• Your assignment:
Output exactly, and only, the lines below from the one with "Can you order" down to the one with "## D50S, V54A and R56Y". Include both end lines and no pictures.

══ Exercise inputs

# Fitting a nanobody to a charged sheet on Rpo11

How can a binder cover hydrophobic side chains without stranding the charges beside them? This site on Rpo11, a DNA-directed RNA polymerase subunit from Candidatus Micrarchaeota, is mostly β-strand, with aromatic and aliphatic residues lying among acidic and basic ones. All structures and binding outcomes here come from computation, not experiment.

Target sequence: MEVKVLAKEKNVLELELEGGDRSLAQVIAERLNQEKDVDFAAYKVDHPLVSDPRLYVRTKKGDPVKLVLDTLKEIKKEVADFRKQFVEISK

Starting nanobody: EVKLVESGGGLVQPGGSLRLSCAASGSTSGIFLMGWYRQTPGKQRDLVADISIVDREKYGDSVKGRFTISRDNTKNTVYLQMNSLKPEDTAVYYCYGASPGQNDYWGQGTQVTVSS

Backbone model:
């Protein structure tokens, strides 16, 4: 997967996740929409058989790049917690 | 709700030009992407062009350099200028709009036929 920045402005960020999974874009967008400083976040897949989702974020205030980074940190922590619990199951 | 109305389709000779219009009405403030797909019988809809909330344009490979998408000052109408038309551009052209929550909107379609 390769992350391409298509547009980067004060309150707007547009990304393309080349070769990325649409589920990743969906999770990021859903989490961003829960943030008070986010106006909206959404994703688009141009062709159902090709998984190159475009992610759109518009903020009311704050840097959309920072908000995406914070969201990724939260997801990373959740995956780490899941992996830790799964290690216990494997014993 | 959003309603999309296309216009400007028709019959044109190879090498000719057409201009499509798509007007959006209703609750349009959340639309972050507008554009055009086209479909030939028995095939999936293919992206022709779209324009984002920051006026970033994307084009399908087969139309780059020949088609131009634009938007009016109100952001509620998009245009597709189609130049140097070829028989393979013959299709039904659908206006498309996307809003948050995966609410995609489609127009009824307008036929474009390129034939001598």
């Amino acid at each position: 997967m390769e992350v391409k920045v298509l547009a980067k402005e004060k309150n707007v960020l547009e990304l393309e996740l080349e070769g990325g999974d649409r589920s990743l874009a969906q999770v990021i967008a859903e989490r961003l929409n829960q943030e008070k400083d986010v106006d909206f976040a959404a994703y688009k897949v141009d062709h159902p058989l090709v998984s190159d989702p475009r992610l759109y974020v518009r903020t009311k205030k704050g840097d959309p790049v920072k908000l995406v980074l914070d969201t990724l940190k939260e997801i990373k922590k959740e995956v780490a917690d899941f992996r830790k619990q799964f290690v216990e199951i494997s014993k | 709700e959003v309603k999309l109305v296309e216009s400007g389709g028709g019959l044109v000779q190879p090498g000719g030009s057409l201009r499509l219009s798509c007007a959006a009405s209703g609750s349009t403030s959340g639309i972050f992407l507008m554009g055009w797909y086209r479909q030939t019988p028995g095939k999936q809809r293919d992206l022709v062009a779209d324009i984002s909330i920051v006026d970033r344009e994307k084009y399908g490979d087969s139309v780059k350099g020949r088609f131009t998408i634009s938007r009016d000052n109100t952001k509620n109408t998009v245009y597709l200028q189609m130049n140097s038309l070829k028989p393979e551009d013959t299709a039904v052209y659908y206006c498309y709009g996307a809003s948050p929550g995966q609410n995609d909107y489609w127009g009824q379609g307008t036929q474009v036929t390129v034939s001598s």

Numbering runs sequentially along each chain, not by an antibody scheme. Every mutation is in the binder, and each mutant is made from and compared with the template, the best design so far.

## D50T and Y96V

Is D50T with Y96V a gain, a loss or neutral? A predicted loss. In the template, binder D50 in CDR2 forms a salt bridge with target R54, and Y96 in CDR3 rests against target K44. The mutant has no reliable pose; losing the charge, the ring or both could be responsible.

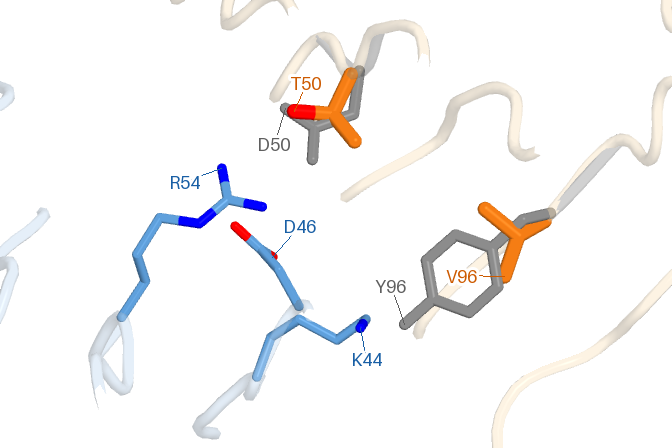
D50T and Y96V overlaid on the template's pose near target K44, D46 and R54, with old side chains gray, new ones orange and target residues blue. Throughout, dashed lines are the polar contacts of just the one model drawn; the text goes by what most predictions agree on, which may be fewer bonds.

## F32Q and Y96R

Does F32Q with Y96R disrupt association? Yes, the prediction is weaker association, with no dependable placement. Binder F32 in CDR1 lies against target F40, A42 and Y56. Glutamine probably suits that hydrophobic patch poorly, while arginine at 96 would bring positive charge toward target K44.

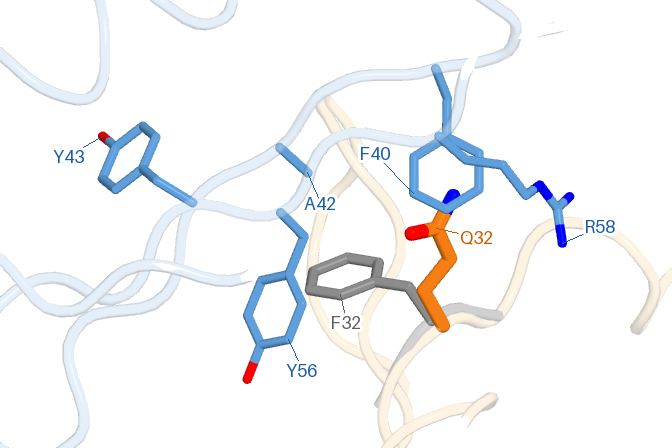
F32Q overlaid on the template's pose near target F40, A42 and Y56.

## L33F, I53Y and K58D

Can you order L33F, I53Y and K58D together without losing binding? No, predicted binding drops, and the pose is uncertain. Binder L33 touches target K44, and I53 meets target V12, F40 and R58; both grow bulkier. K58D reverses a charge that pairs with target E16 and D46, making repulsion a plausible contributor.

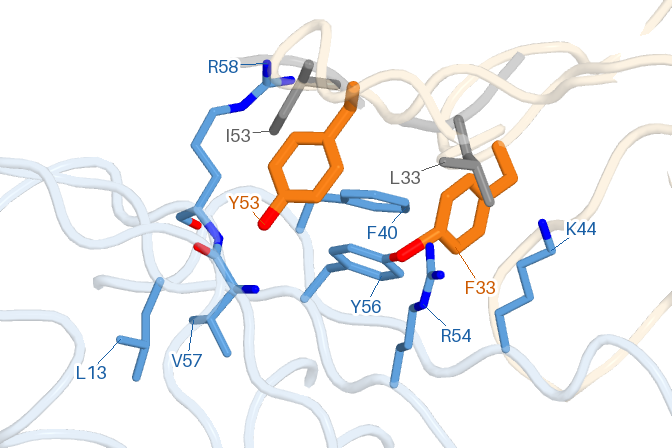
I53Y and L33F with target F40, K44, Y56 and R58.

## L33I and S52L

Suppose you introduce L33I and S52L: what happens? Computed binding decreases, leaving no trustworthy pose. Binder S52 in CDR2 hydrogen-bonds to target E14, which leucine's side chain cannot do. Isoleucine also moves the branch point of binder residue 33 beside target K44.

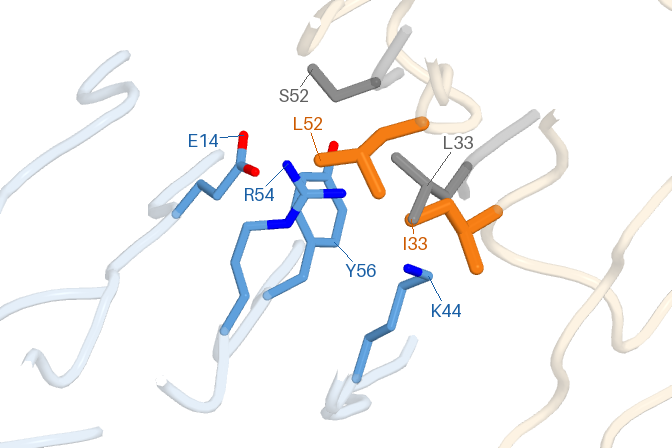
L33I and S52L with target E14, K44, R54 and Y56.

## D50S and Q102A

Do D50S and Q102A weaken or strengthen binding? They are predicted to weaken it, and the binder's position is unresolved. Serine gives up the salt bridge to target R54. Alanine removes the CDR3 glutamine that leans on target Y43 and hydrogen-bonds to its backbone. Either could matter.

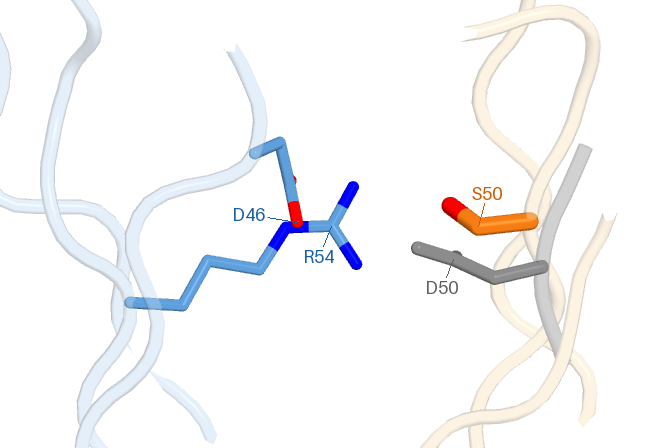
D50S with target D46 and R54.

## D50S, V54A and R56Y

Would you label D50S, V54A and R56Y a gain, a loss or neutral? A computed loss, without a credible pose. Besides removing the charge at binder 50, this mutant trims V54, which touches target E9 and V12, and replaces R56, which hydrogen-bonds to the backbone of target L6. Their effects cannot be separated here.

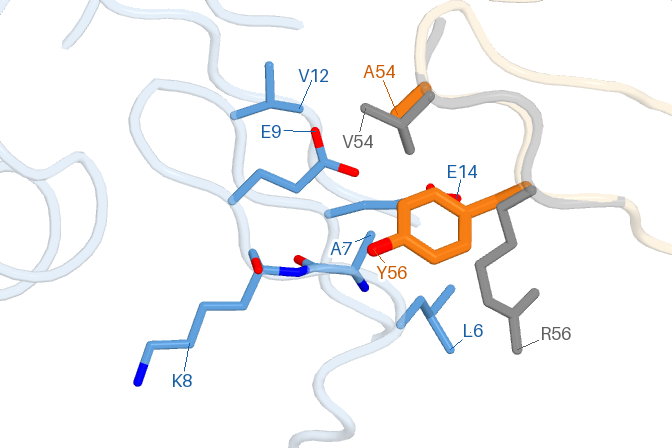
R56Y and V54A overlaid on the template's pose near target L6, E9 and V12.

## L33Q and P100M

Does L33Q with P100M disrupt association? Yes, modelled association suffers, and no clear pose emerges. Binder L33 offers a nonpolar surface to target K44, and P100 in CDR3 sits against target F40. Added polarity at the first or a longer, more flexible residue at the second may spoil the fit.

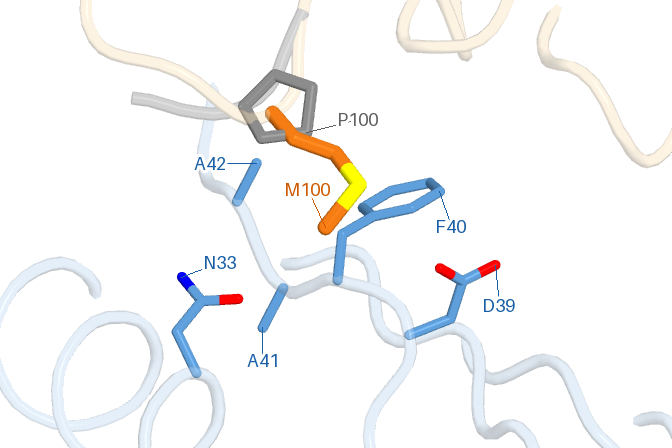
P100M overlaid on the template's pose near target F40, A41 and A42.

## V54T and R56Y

════

• Answer section:
Can you order L33F, I53Y and K58D together without losing binding? No, predicted binding drops, and the pose is uncertain. Binder L33 touches target K44, and I53 meets target V12, F40 and R58; both grow bulkier. K58D reverses a charge that pairs with target E16 and D46, making repulsion a plausible contributor.

I53Y and L33F with target F40, K44, Y56 and R58.

## L33I and S52L

Suppose you introduce L33I and S52L: what happens? Computed binding decreases, leaving no trustworthy pose. Binder S52 in CDR2 hydrogen-bonds to target E14, which leucine's side chain cannot do. Isoleucine also moves the branch point of binder residue 33 beside target K44.

L33I and S52L with target E14, K44, R54 and Y56.

## D50S and Q102A

Do D50S and Q102A weaken or strengthen binding? They are predicted to weaken it, and the binder's position is unresolved. Serine gives up the salt bridge to target R54. Alanine removes the CDR3 glutamine that leans on target Y43 and hydrogen-bonds to its backbone. Either could matter.

D50S with target D46 and R54.

## D50S, V54A and R56Y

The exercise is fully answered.